Estimated from ingredient quantities and traditional serving style; review before publishing formal nutritional claims.

Ingredients

What you need

  • whole duck
  • maltose glaze
  • rice vinegar
  • Shaoxing wine
  • five-spice
Method

Step-by-step method

Follow the recipe in order, tasting and adjusting seasoning where needed.
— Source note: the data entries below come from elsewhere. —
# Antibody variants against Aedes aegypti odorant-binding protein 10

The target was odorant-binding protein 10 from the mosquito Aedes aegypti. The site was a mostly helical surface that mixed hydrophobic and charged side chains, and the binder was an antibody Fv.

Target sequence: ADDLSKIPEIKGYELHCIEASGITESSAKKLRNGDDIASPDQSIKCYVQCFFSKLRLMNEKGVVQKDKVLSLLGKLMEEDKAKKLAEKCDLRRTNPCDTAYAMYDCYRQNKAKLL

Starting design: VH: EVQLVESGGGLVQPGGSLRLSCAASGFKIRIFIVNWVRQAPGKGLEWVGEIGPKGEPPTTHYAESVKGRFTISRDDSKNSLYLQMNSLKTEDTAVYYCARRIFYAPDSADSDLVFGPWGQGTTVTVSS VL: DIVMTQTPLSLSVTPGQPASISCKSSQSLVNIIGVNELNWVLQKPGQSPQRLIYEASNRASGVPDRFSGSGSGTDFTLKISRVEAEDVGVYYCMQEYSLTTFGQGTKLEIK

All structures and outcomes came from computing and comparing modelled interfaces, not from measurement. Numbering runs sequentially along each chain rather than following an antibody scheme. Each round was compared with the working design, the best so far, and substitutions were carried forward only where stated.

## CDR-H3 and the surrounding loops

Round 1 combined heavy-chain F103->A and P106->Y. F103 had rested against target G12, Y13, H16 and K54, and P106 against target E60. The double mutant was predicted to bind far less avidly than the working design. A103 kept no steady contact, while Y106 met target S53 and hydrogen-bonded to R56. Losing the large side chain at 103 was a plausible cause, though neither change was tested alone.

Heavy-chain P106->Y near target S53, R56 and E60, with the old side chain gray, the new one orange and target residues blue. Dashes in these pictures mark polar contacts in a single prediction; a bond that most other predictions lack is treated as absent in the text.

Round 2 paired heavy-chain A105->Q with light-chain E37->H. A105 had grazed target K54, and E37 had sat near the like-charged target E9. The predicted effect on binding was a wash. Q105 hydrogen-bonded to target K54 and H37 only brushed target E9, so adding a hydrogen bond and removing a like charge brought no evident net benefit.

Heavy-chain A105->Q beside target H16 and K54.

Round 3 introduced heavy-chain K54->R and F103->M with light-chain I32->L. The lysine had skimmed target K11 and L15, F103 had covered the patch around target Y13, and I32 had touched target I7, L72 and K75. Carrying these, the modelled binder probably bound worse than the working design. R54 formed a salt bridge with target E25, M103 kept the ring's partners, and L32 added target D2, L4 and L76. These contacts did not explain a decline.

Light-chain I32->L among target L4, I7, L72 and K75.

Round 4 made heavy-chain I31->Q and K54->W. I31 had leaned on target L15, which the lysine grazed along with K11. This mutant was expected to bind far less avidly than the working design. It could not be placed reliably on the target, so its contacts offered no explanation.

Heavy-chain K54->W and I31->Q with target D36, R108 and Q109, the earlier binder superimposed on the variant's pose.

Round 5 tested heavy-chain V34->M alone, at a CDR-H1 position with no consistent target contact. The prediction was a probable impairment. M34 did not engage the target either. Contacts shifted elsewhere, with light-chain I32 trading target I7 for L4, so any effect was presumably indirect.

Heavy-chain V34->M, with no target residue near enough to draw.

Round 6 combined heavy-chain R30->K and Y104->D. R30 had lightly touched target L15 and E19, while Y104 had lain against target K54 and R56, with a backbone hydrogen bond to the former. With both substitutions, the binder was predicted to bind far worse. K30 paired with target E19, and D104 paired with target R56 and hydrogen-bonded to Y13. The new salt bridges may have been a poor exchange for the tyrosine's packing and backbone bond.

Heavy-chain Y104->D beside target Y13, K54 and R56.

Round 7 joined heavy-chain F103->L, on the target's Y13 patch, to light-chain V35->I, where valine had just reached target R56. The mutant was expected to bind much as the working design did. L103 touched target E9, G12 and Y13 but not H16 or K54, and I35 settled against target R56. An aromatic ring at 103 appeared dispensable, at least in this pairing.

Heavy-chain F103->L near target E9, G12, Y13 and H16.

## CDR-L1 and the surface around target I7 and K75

  1. Dry the skin: Pat the duck completely dry, separate the skin gently from the breast where possible and leave uncovered in the fridge so the skin dries before roasting.
  2. Season and glaze: Brush with a light maltose or honey-vinegar glaze, season the cavity, then air-dry again until glossy.
  3. Roast hot, then steady: Roast at 220°C / 425°F for 20 minutes, then reduce to 180°C / 350°F until cooked through and the skin is lacquered.
  4. Rest and slice: Rest for 15 minutes, then slice the skin and meat thinly across the breast and legs.
  5. Serve traditionally: Serve with warm pancakes, cucumber batons, spring onion shreds and hoisin or sweet bean sauce.
Cook smarter

Tips, storage and serving advice

Shopping tips

Shop for proper Chinese pantry ingredients: Chinkiang vinegar, Shaoxing wine, Chinese light and dark soy, Pixian doubanjiang, dried shiitake, sesame paste, glutinous rice flour, fresh ginger and spring onions. Buy fish and poultry as fresh as possible.

Ingredient quality

Use the named regional ingredients where they define the dish. Substituting generic chilli sauce for doubanjiang or ordinary vinegar for Chinkiang vinegar will flatten the result.

Common mistakes

The common mistake is treating every Chinese recipe like a generic stir-fry. These dishes need steaming, poaching, braising, resting, folding, pulling, chilling or reducing according to their region and technique.

Chef’s tips

Prepare everything before heat is applied, respect the core regional seasoning and do not drown the dish in generic sauce.

How to know it is cooked

Look for the traditional texture: springy noodles, tender fish, glossy braises, crisp duck skin, silky tofu, chewy rice cake, cold crunchy salads or flaky pastry depending on the dish.

Plating advice

Plate with restraint and context: rice with braises, pancakes with duck, vinegar with dumplings, syrup with sweets, and simple bowls for noodles and soups.

Make ahead

Sauces, fillings, braises and dessert components can often be made ahead; steamed fish, crisp pancakes, fried dough, fresh noodles and cold salads are best finished close to serving.

Storage and reheating

Store covered in the fridge for up to 2 days where suitable. Cool rice, seafood and tofu dishes quickly and reheat gently. Reheat braises gently with a splash of water or stock. Steam dumplings and rice cakes. Avoid reheating delicate fish, fresh cold salads and crisp fried items unless necessary.